--- WHAT THE EXERCISE ASKS ---
Search the entries for lines that contain the word "does", and report each one found.

(GIVEN DATA)

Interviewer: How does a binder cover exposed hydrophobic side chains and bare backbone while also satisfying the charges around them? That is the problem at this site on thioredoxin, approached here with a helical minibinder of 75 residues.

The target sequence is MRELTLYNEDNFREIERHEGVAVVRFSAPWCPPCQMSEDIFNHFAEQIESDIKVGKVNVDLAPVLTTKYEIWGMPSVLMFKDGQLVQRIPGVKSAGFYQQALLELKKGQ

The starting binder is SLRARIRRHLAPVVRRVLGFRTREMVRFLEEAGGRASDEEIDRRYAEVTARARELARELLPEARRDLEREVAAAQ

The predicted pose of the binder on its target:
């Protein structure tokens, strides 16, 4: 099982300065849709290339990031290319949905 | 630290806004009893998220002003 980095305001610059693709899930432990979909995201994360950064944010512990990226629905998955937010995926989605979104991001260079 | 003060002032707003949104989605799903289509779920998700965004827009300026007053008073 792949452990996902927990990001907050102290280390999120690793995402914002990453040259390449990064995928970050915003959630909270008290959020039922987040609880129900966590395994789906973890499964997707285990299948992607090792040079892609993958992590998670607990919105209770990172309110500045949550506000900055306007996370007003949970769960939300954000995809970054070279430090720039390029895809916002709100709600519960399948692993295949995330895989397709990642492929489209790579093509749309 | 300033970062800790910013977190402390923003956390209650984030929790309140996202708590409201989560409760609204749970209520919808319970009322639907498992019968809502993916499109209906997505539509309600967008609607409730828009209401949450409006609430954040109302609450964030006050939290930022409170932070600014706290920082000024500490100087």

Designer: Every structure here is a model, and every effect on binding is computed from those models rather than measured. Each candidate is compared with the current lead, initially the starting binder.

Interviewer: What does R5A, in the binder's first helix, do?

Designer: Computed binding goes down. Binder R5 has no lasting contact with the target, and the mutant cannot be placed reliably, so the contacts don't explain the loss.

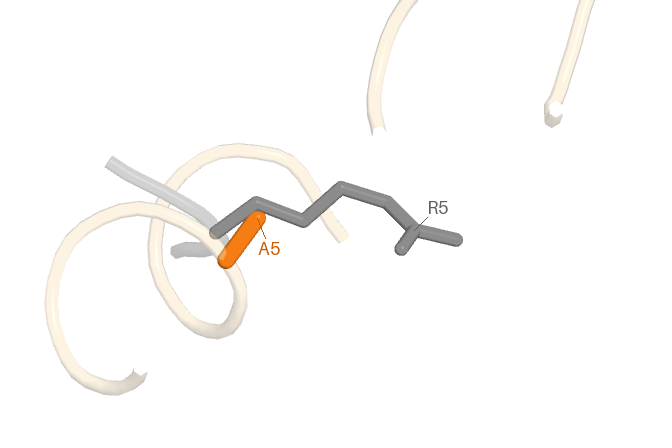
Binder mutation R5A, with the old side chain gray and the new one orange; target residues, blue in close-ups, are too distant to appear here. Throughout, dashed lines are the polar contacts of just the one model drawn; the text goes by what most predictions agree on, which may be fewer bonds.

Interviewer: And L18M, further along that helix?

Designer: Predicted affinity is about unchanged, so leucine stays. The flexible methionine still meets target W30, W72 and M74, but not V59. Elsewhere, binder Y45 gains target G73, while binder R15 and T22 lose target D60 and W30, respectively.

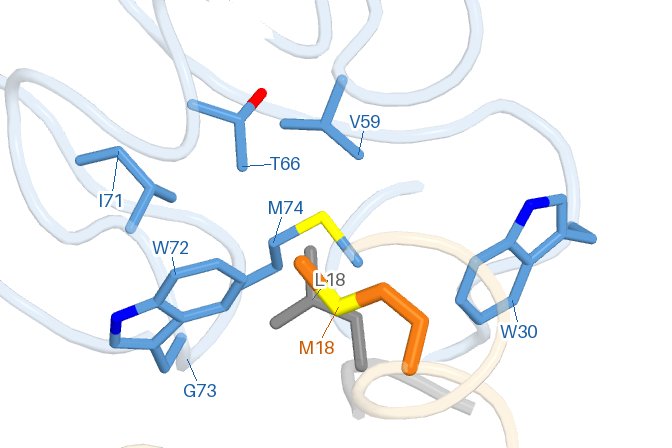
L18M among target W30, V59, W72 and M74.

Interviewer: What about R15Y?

(End GIVEN DATA)

--- TASK ANSWER ---
Interviewer: How does a binder cover exposed hydrophobic side chains and bare backbone while also satisfying the charges around them? That is the problem at this site on thioredoxin, approached here with a helical minibinder of 75 residues.
Interviewer: What does R5A, in the binder's first helix, do?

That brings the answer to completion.